**Problem details**
For the entries below, the result should be an exact transcription of the lines from the one with "## Positions 55 and 99" up to and including the one with "Q: In the working", and only those.
[Opening Records shown section]
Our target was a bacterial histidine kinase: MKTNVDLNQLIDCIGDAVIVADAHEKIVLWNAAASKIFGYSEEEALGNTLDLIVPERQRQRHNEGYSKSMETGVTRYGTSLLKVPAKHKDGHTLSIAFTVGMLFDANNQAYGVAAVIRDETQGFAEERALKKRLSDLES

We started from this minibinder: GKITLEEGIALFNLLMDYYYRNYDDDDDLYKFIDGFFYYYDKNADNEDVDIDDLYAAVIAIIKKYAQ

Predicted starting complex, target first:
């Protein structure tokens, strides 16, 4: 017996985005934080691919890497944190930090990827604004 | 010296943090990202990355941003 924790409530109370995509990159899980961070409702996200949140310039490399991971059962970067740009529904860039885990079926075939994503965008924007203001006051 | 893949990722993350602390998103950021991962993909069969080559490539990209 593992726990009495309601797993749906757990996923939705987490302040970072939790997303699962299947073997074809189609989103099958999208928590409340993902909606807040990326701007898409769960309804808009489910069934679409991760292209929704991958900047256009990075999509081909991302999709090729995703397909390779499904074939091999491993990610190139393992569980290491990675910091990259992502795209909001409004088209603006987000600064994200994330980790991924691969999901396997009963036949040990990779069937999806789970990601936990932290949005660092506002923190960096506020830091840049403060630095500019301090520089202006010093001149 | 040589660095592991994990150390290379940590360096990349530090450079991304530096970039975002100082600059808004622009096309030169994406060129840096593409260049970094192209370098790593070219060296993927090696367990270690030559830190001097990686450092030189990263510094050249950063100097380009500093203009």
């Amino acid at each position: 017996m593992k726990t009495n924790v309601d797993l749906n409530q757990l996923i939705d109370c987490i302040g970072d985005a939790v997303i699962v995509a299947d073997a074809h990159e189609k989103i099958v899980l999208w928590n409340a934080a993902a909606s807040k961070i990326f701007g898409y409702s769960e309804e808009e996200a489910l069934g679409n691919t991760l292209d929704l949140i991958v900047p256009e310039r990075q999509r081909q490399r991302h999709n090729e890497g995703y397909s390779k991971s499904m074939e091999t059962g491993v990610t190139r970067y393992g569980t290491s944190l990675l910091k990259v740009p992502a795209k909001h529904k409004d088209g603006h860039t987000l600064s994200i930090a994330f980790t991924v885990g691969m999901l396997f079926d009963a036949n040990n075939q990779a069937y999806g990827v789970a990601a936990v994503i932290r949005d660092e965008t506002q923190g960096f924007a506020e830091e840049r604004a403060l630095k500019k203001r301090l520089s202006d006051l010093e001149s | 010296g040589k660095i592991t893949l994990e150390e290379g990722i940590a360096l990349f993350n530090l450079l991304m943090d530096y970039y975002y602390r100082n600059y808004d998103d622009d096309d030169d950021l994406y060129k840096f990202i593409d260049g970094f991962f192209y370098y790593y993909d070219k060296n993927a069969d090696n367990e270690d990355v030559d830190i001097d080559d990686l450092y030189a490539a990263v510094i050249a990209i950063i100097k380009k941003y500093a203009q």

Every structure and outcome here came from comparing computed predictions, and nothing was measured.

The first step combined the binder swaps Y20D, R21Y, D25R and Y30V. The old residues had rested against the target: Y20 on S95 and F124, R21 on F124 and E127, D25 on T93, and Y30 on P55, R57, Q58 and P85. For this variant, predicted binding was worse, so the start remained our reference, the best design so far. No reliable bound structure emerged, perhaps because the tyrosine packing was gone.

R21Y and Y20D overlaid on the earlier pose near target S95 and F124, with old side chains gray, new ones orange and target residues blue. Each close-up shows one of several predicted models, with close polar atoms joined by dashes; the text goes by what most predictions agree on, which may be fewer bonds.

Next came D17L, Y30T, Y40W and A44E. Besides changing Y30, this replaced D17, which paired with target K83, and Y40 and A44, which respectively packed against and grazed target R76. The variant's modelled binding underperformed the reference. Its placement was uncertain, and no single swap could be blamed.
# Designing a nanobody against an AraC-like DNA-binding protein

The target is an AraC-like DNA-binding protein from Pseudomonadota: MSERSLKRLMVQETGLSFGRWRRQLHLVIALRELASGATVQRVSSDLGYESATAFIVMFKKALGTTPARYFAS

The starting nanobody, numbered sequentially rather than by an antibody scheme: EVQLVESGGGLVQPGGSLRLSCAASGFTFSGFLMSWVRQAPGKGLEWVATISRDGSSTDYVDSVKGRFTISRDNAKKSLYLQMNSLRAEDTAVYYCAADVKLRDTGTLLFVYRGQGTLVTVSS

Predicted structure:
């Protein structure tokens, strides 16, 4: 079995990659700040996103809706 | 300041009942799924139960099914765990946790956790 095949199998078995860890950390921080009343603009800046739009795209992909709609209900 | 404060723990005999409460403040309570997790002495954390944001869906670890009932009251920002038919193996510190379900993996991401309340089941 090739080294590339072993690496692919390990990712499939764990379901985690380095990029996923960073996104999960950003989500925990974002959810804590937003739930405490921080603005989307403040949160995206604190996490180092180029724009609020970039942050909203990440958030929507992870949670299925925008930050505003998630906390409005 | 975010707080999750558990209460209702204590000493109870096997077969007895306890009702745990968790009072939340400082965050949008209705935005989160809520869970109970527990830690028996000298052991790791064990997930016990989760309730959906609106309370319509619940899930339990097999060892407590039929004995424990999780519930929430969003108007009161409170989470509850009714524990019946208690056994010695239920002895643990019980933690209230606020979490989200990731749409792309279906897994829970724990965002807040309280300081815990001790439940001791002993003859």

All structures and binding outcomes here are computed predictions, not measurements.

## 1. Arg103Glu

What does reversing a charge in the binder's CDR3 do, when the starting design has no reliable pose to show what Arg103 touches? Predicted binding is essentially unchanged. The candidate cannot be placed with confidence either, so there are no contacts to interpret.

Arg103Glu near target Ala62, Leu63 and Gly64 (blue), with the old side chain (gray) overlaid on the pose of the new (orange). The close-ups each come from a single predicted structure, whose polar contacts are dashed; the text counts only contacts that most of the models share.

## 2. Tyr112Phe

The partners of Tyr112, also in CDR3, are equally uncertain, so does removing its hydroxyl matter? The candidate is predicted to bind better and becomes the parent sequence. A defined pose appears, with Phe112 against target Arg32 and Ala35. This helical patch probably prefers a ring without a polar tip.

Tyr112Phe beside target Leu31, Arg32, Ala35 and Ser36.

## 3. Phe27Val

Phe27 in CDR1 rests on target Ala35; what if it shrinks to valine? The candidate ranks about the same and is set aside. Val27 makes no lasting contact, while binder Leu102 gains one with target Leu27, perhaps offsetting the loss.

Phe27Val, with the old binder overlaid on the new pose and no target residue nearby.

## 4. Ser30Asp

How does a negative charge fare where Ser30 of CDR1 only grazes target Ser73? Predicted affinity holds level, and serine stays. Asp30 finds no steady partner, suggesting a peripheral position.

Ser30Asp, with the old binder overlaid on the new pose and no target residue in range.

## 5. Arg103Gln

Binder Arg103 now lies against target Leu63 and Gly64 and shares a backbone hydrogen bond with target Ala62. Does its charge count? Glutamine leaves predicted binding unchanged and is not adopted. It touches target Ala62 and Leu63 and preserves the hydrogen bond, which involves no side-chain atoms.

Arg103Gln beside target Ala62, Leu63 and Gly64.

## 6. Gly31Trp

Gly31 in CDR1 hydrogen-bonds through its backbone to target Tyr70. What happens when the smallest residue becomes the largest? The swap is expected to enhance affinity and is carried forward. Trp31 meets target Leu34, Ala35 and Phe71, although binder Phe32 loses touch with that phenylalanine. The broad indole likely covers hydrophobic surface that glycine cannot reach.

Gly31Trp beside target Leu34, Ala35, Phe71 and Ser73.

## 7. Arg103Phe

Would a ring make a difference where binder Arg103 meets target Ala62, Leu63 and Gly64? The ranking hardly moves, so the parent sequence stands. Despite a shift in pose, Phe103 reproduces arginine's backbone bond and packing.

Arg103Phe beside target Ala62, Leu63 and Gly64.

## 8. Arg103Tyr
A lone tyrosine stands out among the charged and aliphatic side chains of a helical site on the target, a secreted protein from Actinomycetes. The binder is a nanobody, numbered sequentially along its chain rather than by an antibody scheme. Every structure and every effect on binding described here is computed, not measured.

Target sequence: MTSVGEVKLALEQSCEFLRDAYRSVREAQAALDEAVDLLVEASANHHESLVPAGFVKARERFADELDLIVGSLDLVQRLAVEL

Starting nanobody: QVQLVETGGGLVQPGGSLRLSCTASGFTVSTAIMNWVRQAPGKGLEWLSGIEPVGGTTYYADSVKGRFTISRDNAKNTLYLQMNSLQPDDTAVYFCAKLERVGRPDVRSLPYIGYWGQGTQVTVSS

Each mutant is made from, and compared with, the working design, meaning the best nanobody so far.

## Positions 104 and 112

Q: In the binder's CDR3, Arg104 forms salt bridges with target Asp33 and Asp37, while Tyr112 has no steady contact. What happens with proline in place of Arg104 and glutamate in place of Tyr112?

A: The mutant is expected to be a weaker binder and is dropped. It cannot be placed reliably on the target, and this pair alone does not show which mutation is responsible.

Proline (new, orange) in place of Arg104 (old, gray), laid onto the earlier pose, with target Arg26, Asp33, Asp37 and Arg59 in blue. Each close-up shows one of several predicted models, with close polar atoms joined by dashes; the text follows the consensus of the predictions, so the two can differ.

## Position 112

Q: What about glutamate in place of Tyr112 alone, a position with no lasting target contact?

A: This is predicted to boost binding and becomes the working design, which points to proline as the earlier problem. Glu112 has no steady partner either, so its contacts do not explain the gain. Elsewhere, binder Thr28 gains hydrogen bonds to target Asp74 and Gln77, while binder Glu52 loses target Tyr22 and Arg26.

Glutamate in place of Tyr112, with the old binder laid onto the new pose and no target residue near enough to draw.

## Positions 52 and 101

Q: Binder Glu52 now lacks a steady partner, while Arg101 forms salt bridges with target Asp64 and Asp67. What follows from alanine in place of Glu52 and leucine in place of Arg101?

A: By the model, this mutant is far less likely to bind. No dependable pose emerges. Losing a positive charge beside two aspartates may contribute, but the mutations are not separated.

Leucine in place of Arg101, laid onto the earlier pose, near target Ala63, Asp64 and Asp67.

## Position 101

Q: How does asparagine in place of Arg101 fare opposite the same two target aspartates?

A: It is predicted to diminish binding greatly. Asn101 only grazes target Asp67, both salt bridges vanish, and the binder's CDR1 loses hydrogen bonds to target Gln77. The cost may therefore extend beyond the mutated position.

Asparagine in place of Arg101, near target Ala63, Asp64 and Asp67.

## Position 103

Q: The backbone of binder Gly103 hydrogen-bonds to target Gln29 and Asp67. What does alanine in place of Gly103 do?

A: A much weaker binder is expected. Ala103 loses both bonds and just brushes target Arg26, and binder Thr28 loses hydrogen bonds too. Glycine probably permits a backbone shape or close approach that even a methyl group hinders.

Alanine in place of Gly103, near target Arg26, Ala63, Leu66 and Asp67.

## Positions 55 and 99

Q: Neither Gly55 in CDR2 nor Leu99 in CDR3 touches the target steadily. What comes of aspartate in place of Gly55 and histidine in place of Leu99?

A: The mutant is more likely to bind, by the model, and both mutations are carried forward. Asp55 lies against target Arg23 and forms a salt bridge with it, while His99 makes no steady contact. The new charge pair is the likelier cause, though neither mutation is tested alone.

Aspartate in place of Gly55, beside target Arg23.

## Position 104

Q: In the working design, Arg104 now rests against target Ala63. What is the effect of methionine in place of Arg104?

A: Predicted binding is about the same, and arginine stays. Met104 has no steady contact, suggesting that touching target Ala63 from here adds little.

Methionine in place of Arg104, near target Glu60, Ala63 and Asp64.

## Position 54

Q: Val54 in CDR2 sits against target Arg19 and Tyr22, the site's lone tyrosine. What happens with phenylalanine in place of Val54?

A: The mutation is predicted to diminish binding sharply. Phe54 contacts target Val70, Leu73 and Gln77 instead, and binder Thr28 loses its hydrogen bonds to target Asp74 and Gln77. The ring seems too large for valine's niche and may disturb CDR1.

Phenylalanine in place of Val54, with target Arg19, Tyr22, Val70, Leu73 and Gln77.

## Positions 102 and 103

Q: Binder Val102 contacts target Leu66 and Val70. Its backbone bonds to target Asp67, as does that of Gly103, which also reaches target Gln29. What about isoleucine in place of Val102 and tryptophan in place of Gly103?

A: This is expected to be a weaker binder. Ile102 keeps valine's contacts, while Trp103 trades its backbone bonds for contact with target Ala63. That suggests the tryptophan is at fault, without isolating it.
[Closing Records shown section]
**Answer for this exercise**
## Positions 55 and 99

Q: Neither Gly55 in CDR2 nor Leu99 in CDR3 touches the target steadily. What comes of aspartate in place of Gly55 and histidine in place of Leu99?

A: The mutant is more likely to bind, by the model, and both mutations are carried forward. Asp55 lies against target Arg23 and forms a salt bridge with it, while His99 makes no steady contact. The new charge pair is the likelier cause, though neither mutation is tested alone.

Aspartate in place of Gly55, beside target Arg23.

## Position 104

Q: In the working design, Arg104 now rests against target Ala63. What is the effect of methionine in place of Arg104?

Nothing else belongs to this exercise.